» **Exercise objective**
Look below for the line with "Numbering is sequential" and the line with "## VH His52Tyr; VL Lys55Asp"; repeat exactly those two lines and all lines between them, but no pictures.

» **Data excerpts**

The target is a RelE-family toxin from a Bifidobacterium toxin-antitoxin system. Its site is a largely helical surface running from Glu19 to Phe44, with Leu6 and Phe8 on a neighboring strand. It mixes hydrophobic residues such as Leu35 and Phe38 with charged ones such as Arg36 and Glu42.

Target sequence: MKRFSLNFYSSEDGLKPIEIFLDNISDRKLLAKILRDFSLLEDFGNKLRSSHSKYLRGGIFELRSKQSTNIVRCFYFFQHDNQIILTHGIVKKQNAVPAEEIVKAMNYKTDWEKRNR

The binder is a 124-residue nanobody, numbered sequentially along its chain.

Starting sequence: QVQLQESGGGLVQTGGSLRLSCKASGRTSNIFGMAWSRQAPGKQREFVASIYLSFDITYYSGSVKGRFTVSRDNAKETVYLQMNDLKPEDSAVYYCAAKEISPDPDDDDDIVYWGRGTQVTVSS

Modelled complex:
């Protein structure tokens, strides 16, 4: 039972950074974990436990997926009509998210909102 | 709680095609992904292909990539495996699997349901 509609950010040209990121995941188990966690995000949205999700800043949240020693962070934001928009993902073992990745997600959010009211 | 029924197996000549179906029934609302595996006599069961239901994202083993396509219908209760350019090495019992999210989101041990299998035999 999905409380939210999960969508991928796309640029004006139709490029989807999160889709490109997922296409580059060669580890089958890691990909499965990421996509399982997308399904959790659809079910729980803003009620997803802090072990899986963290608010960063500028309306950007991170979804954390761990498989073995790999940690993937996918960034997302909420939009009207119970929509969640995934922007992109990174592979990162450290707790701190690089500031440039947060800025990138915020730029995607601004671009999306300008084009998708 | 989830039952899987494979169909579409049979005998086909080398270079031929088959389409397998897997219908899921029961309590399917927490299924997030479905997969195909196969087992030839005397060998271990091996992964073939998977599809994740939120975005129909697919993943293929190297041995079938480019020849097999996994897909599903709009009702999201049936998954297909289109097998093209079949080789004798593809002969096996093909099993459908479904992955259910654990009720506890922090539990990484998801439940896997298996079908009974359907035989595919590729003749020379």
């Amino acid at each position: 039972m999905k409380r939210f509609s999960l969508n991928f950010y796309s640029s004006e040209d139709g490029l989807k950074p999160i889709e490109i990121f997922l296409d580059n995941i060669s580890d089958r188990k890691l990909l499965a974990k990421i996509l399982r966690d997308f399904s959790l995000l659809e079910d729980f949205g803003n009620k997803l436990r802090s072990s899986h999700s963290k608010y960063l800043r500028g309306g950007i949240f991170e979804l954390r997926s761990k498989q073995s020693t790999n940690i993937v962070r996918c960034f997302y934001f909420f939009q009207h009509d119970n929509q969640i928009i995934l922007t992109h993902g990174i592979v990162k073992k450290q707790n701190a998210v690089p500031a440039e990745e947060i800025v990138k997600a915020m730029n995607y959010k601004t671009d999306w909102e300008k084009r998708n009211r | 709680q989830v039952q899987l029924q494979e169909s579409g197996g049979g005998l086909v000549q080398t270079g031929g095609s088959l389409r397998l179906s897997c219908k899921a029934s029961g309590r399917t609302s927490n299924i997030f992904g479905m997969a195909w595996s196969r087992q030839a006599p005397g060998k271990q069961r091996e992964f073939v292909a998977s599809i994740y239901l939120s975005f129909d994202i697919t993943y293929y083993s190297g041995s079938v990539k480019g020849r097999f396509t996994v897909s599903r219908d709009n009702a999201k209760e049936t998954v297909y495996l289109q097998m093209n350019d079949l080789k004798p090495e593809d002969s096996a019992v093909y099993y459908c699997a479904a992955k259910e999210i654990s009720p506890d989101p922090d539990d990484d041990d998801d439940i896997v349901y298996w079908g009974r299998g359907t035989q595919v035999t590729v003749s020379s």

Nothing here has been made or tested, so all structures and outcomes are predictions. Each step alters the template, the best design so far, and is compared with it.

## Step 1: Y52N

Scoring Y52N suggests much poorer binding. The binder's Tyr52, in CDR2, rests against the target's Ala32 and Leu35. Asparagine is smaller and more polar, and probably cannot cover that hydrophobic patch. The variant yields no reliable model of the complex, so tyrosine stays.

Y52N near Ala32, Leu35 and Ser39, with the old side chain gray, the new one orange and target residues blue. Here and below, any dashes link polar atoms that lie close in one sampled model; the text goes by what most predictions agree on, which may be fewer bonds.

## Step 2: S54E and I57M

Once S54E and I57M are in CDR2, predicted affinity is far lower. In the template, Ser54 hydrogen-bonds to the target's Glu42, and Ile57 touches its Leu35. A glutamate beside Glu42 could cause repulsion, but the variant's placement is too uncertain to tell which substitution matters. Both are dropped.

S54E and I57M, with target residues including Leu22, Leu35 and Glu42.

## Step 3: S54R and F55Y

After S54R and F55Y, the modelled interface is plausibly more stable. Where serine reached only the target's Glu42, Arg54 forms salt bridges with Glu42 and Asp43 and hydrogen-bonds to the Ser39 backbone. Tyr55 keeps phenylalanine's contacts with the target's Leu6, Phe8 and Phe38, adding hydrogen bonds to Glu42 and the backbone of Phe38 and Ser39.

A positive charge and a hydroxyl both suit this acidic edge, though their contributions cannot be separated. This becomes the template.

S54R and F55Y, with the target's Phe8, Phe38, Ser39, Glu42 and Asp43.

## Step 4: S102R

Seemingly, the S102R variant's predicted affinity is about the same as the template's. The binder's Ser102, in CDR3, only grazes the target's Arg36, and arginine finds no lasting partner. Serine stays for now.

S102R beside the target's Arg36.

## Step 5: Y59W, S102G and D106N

---

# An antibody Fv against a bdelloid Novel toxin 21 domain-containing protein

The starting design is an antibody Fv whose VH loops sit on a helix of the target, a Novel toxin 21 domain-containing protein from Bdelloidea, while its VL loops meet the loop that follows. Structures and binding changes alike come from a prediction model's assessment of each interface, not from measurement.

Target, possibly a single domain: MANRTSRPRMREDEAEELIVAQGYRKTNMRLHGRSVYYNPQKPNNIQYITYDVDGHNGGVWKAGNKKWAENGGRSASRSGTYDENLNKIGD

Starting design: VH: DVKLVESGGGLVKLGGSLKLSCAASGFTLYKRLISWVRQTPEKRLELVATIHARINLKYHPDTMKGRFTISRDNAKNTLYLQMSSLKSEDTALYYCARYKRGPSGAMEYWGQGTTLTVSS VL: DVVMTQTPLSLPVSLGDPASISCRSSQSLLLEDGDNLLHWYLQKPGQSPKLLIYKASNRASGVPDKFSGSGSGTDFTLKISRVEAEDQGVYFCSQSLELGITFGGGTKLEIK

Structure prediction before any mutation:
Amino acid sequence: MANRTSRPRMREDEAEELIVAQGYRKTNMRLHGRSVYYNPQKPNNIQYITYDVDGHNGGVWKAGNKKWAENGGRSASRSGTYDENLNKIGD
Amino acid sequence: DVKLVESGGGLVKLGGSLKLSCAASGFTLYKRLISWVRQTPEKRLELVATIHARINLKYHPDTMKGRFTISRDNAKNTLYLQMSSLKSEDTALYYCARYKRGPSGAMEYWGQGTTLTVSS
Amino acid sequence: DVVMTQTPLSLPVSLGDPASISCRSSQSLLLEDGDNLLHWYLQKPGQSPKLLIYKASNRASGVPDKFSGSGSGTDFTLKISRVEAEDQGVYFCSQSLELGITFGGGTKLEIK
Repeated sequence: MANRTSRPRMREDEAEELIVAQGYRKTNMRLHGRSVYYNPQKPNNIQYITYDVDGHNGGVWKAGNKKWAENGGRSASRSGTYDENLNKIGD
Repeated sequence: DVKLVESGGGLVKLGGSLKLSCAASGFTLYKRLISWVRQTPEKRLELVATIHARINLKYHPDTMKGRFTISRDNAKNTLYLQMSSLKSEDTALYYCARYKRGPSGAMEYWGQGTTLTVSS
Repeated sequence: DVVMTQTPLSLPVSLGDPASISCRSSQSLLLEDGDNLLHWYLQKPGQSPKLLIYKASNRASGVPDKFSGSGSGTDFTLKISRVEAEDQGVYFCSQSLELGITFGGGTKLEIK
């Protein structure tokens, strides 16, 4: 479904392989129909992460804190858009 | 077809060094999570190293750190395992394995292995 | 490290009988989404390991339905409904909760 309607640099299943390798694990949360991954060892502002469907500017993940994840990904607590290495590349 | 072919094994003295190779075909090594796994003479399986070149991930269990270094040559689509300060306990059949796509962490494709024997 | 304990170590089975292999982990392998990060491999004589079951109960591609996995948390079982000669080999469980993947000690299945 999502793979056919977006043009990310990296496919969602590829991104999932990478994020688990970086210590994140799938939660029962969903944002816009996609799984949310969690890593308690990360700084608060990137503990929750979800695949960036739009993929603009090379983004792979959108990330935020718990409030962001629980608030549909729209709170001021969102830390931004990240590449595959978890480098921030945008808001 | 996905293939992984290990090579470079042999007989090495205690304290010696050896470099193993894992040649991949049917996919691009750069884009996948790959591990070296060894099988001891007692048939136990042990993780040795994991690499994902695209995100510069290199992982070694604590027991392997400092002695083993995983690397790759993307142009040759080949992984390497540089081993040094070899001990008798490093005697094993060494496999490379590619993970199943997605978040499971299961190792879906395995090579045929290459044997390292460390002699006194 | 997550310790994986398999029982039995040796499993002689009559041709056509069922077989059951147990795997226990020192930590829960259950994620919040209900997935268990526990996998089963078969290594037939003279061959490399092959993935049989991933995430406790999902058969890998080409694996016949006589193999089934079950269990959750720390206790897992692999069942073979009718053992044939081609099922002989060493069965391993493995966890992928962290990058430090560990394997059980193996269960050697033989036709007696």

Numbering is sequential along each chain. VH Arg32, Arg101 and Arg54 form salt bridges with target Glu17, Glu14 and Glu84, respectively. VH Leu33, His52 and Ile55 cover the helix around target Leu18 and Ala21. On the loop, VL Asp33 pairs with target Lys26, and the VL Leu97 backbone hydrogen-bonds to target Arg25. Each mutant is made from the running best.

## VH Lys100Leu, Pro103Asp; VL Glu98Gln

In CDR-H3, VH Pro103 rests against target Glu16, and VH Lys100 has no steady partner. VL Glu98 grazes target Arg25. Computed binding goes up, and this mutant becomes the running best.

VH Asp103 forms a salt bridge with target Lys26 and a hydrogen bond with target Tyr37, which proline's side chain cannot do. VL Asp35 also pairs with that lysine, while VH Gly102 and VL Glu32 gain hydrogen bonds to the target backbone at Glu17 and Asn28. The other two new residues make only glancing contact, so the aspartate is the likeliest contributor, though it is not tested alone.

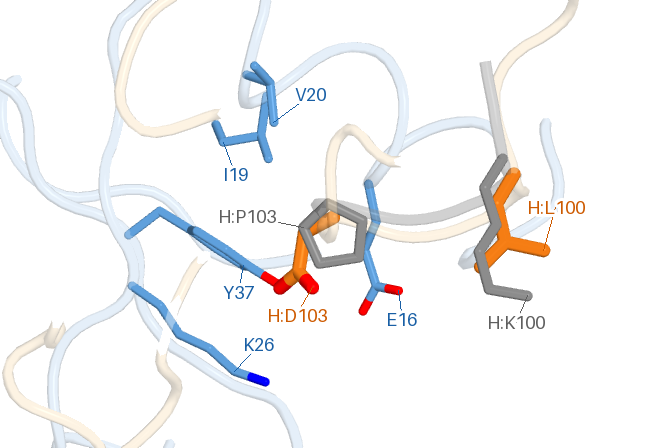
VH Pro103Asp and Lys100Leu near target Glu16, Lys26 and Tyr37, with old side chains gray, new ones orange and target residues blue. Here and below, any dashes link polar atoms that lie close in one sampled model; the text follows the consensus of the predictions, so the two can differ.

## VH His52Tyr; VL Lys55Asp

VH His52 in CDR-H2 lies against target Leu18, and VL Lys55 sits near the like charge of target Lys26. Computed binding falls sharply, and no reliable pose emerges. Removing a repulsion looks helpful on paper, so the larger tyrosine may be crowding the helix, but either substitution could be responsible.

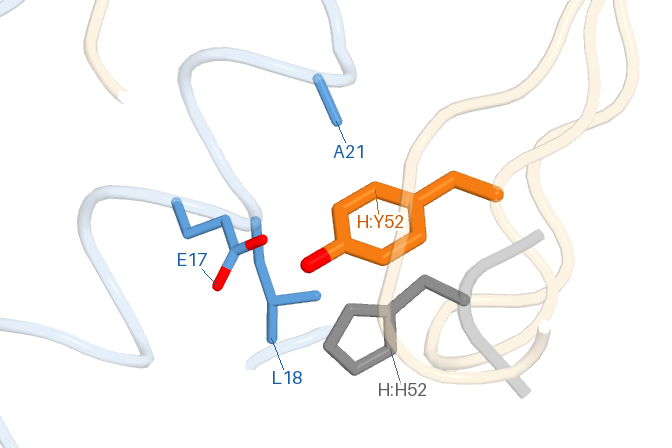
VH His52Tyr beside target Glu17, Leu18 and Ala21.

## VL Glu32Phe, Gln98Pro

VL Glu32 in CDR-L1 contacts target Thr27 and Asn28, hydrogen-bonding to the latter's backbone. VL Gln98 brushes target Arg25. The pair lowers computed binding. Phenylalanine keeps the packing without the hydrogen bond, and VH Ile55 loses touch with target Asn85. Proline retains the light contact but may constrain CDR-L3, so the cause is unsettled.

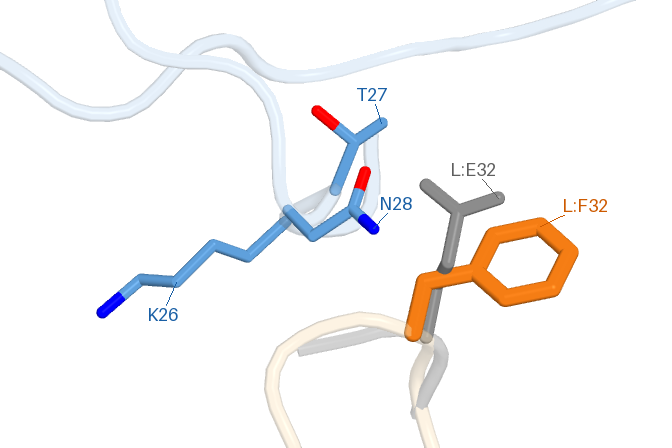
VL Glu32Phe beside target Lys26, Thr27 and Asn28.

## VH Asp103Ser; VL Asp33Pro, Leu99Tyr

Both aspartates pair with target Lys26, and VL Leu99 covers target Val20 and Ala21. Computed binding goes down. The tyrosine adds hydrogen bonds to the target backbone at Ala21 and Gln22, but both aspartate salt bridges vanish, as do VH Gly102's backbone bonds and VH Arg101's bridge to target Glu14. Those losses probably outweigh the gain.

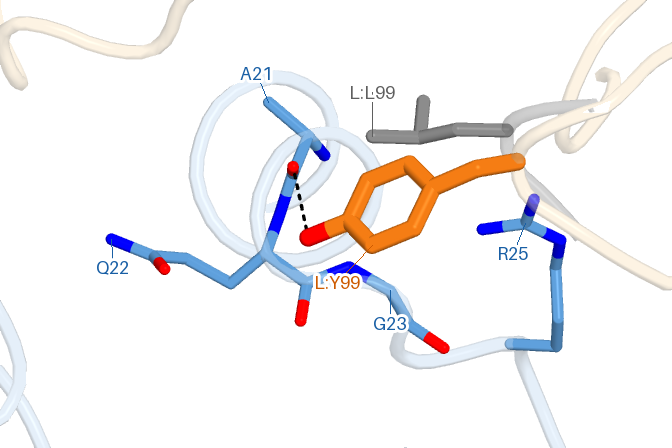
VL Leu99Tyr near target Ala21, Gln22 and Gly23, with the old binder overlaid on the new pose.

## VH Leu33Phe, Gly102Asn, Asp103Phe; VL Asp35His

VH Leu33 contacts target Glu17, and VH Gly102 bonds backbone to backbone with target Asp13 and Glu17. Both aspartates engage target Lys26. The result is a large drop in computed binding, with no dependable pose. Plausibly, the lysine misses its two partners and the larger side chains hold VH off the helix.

--

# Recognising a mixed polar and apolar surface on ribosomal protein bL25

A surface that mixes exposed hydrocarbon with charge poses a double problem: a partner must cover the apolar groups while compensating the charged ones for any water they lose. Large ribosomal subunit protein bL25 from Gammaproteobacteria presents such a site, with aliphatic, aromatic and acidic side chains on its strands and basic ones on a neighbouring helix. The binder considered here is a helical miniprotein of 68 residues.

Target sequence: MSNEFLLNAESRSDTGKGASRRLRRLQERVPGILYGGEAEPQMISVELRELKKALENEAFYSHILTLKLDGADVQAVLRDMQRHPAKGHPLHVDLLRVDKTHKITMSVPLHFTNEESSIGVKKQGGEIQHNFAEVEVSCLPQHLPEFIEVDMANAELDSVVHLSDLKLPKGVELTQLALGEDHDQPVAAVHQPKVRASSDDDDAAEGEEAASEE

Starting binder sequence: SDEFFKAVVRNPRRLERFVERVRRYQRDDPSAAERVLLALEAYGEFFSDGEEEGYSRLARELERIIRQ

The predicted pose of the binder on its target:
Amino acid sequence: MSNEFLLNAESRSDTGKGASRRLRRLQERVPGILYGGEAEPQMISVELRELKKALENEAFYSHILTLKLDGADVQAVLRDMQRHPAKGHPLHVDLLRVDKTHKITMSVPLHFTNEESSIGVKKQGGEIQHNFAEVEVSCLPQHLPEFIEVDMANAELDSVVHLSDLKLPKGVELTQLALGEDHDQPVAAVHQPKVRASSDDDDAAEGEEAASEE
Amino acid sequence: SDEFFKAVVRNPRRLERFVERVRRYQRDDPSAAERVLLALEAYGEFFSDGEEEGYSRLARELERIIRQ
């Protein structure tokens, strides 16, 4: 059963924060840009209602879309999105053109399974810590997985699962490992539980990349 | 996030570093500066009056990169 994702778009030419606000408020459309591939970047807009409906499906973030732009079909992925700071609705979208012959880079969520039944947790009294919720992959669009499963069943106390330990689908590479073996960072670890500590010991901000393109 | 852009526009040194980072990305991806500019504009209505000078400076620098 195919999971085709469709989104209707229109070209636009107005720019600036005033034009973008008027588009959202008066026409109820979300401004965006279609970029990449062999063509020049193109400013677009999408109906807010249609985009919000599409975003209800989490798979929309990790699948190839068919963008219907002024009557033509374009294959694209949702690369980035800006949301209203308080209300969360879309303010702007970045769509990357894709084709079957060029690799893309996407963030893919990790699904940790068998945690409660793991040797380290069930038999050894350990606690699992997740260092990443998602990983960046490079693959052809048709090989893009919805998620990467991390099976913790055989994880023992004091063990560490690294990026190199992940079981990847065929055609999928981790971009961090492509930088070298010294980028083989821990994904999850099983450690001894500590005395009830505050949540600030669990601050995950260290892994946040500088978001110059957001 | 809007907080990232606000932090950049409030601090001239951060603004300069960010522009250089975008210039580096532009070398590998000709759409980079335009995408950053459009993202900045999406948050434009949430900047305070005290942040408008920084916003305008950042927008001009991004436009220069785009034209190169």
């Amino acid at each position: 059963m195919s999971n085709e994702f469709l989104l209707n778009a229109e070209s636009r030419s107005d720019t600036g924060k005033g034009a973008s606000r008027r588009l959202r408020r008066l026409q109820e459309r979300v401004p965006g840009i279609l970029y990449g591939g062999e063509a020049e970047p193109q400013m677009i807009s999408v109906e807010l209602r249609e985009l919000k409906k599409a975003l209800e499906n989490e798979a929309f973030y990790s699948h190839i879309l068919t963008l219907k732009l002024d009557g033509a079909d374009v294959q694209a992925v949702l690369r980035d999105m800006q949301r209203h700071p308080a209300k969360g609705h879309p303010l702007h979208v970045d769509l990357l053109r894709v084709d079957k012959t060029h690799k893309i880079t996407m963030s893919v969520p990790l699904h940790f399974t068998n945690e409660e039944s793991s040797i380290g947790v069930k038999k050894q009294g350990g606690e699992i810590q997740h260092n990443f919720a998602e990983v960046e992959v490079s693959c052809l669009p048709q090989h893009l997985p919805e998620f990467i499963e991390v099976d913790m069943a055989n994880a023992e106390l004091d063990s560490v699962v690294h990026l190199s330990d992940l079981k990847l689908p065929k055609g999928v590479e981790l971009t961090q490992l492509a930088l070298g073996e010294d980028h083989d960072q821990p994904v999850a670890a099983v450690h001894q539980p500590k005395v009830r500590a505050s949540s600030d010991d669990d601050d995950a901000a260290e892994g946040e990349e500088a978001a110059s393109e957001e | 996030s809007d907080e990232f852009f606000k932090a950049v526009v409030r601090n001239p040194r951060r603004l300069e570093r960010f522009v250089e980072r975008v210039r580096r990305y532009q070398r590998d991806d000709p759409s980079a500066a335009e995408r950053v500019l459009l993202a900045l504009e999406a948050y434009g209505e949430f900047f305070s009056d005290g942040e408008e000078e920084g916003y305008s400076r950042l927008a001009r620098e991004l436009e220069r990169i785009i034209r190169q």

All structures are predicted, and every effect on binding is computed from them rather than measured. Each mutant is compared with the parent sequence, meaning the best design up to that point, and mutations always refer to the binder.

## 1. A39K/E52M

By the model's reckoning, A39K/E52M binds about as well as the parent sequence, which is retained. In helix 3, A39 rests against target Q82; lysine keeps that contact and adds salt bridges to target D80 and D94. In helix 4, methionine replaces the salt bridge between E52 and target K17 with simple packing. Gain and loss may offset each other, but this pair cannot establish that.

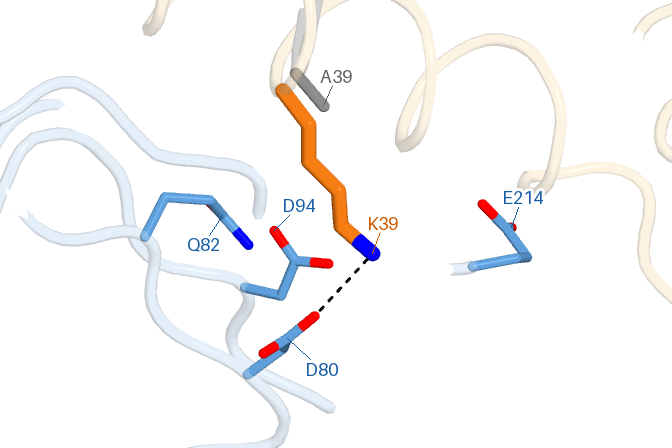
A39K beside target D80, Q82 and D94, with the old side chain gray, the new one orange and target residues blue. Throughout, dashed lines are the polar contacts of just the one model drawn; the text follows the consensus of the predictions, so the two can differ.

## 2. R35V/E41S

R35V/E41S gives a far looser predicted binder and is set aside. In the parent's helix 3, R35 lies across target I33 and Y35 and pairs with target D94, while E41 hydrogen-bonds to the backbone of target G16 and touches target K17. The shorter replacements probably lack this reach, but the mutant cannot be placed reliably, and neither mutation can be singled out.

» **Exercise result**
Numbering is sequential along each chain. VH Arg32, Arg101 and Arg54 form salt bridges with target Glu17, Glu14 and Glu84, respectively. VH Leu33, His52 and Ile55 cover the helix around target Leu18 and Ala21. On the loop, VL Asp33 pairs with target Lys26, and the VL Leu97 backbone hydrogen-bonds to target Arg25. Each mutant is made from the running best.

## VH Lys100Leu, Pro103Asp; VL Glu98Gln

In CDR-H3, VH Pro103 rests against target Glu16, and VH Lys100 has no steady partner. VL Glu98 grazes target Arg25. Computed binding goes up, and this mutant becomes the running best.

VH Asp103 forms a salt bridge with target Lys26 and a hydrogen bond with target Tyr37, which proline's side chain cannot do. VL Asp35 also pairs with that lysine, while VH Gly102 and VL Glu32 gain hydrogen bonds to the target backbone at Glu17 and Asn28. The other two new residues make only glancing contact, so the aspartate is the likeliest contributor, though it is not tested alone.

VH Pro103Asp and Lys100Leu near target Glu16, Lys26 and Tyr37, with old side chains gray, new ones orange and target residues blue. Here and below, any dashes link polar atoms that lie close in one sampled model; the text follows the consensus of the predictions, so the two can differ.

## VH His52Tyr; VL Lys55Asp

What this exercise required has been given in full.